秋婶婶总是把水淋淋的衣服不知轻重地晾挂在院子里的果木树上,不时会听到枝丫断裂的脆响;队长的儿子们淘得很,有事没事摇树踏树荡秋千;果子核儿都没硬,那两家的孩子们已如猴子一样攀援上树,满地断枝残叶;芙蓉、木槿还只露花苞,秋婶婶就忙不迭地摘了炒着吃,生怕队长老婆占了先。几年下来,桃树枯了,其他果木也稀稀疏疏。两家的鸡鸭从不拘束,满院子蓬勃生长的紫苏薄荷被糟蹋得根都不见了,母亲种在院墙下的瓜菜被啄食得残败不堪。母亲气得不行,跟父亲嘀咕,父亲要她装瞎子聋子,一再叮嘱我们兄妹不准跟院子里的孩子胡来,放学回来就安排我们干农活,晚上教我们编织箩筐,打算盘,写毛笔字。
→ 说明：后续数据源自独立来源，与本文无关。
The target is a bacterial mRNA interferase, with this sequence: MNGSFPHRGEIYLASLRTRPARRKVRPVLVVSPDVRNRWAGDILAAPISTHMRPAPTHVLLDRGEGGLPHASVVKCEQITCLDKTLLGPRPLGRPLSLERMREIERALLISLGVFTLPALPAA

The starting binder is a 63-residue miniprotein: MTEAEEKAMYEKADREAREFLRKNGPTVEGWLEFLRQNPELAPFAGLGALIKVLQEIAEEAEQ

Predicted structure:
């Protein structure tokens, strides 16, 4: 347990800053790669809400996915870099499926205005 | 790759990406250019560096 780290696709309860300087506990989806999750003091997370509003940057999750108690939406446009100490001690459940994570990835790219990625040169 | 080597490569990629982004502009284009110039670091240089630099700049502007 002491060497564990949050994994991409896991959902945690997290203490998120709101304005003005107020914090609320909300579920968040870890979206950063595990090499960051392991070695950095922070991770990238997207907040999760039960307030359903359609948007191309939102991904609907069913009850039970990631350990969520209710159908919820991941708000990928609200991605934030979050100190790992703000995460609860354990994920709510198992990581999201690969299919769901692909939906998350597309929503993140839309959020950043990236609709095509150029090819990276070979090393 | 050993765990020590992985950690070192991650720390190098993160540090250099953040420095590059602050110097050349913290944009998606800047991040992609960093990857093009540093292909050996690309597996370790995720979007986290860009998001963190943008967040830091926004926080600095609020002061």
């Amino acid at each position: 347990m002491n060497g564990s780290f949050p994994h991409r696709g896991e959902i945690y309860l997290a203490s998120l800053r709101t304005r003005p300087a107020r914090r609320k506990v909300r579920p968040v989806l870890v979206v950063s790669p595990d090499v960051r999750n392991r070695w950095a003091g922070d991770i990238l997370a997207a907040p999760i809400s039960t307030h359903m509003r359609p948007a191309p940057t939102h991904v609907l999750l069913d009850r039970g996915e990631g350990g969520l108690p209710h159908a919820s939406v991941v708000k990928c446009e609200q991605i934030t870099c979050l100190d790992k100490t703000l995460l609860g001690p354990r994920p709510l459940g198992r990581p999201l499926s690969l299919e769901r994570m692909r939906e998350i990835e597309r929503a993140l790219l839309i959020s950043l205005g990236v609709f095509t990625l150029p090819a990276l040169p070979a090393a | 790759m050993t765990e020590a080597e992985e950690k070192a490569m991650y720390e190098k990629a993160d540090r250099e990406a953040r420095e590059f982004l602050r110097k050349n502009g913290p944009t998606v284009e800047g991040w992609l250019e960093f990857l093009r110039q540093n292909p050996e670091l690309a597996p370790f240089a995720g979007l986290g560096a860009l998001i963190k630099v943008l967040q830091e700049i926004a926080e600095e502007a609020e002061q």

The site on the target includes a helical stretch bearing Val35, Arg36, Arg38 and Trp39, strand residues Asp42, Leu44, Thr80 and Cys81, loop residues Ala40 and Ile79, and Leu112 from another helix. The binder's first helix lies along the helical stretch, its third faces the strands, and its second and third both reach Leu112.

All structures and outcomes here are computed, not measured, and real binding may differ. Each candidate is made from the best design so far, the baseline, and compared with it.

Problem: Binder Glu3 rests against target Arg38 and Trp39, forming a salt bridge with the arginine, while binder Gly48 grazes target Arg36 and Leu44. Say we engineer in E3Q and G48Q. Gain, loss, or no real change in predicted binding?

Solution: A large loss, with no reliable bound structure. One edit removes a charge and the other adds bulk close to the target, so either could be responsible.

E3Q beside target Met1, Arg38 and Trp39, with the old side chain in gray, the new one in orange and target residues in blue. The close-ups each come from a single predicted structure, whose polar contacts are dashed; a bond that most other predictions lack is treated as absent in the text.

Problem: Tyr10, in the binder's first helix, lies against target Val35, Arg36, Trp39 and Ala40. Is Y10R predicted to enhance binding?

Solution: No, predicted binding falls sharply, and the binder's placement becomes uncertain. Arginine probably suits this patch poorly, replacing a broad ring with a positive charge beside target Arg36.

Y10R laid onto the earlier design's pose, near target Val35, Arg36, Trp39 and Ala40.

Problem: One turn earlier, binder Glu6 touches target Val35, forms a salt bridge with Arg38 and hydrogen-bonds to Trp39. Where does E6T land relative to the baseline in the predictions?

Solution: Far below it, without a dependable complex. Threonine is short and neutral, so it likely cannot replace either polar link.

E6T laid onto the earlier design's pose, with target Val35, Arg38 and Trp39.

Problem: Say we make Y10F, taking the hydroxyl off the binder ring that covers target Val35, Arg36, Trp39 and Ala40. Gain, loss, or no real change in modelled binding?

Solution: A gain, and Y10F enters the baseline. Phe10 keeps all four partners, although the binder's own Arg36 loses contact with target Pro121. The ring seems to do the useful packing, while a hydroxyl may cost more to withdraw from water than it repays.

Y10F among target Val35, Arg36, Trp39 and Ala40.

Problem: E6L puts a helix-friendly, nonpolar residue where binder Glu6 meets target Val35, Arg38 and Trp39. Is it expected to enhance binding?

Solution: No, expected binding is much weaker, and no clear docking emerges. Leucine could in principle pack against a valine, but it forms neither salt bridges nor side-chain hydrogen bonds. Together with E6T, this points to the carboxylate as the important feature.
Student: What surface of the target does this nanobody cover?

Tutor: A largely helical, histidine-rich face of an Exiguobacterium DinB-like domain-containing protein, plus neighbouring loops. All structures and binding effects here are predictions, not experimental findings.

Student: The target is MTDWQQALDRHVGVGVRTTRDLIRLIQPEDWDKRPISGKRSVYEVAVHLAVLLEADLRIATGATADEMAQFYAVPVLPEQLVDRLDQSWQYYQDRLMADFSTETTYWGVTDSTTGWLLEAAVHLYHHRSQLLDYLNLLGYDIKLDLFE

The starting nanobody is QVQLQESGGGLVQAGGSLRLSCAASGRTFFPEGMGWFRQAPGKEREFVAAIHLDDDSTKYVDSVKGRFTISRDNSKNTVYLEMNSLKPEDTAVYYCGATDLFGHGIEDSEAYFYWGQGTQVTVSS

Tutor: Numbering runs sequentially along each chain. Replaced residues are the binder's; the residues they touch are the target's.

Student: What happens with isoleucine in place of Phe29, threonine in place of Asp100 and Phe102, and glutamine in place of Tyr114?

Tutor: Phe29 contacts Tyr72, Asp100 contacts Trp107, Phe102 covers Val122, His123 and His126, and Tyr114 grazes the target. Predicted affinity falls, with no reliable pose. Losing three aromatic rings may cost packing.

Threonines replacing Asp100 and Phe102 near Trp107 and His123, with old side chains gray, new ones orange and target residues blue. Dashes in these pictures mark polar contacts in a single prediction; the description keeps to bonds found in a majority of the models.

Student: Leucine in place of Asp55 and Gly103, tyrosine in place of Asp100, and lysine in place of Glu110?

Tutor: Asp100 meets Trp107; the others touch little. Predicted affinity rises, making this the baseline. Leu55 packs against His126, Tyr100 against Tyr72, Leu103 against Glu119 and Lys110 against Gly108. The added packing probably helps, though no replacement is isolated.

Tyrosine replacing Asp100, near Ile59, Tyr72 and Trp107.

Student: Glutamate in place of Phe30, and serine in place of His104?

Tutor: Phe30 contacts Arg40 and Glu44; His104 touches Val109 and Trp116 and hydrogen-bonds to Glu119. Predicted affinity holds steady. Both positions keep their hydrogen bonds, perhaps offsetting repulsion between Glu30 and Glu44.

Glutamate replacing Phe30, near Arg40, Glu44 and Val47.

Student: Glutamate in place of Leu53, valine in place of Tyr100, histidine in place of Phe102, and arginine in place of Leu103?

大哥高中毕业后回生产队劳动,跟着父亲挣工分养家。国家恢复高考之初,村里的高中毕业生都不敢去考,父亲却鼓励大哥报考,大哥考上了一所师范专科学校。父亲的好友德仁叔来院子里放鞭炮贺喜,好久没有花朵的院子炸开了一朵朵烟花,喜庆、热闹。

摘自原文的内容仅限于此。